* Aim of the task: All that is wanted is a word-for-word copy of the line with "E3→K, shown with" and every line after it in the data below.

* Recorded data:

◆ ◆ ◆ ◆ ◆

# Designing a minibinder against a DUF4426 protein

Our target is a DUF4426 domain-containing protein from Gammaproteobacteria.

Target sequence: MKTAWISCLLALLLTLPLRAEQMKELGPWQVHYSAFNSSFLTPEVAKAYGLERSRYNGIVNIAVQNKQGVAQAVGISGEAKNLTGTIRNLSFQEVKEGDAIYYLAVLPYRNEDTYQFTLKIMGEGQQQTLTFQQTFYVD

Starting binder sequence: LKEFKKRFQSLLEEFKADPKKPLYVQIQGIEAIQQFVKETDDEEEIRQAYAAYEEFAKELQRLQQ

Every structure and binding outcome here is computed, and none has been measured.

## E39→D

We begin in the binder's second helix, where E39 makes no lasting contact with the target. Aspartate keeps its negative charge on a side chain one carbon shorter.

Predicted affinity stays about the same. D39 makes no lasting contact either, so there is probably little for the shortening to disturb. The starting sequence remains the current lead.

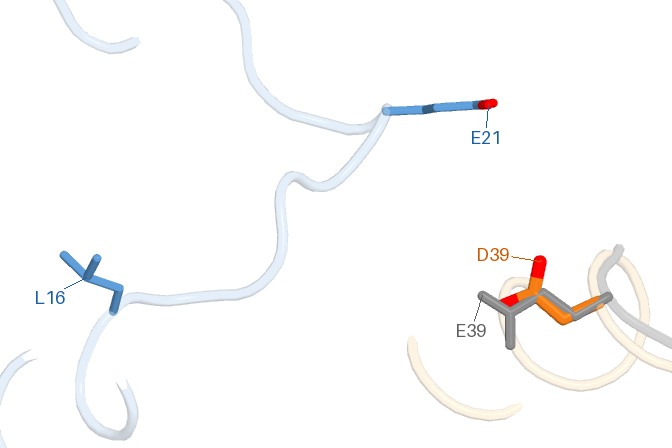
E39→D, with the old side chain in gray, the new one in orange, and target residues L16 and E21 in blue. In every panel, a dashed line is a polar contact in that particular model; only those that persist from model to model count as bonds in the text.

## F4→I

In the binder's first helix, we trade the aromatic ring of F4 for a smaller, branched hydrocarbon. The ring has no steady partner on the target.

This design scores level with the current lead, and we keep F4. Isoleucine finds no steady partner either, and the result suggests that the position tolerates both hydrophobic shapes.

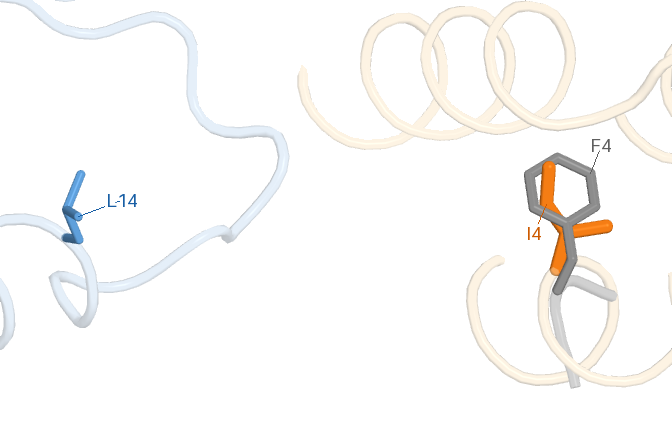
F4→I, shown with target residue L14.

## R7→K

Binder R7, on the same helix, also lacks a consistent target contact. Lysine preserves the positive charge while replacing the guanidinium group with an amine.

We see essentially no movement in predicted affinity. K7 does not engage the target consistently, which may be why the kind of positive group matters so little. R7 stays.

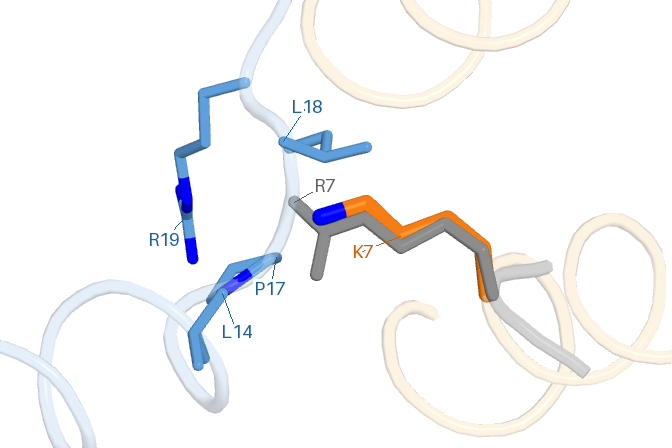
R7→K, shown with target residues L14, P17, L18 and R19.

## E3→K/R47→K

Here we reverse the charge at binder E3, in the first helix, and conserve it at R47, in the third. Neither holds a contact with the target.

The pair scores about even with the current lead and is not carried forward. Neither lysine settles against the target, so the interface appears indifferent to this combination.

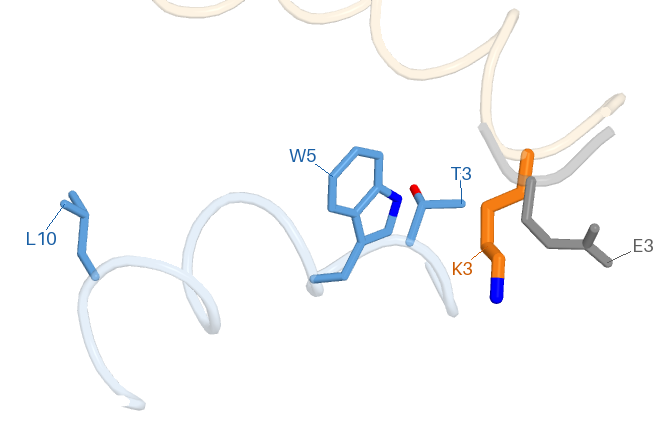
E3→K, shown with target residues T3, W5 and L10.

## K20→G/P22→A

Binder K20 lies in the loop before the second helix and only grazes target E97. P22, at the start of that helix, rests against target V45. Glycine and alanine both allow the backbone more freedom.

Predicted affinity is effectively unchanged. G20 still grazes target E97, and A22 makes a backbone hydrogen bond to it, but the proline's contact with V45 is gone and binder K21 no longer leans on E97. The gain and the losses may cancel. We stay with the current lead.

◆ ◆ ◆ ◆ ◆

* Task solution:
E3→K, shown with target residues T3, W5 and L10.

## K20→G/P22→A

Binder K20 lies in the loop before the second helix and only grazes target E97. P22, at the start of that helix, rests against target V45. Glycine and alanine both allow the backbone more freedom.

Predicted affinity is effectively unchanged. G20 still grazes target E97, and A22 makes a backbone hydrogen bond to it, but the proline's contact with V45 is gone and binder K21 no longer leans on E97. The gain and the losses may cancel. We stay with the current lead.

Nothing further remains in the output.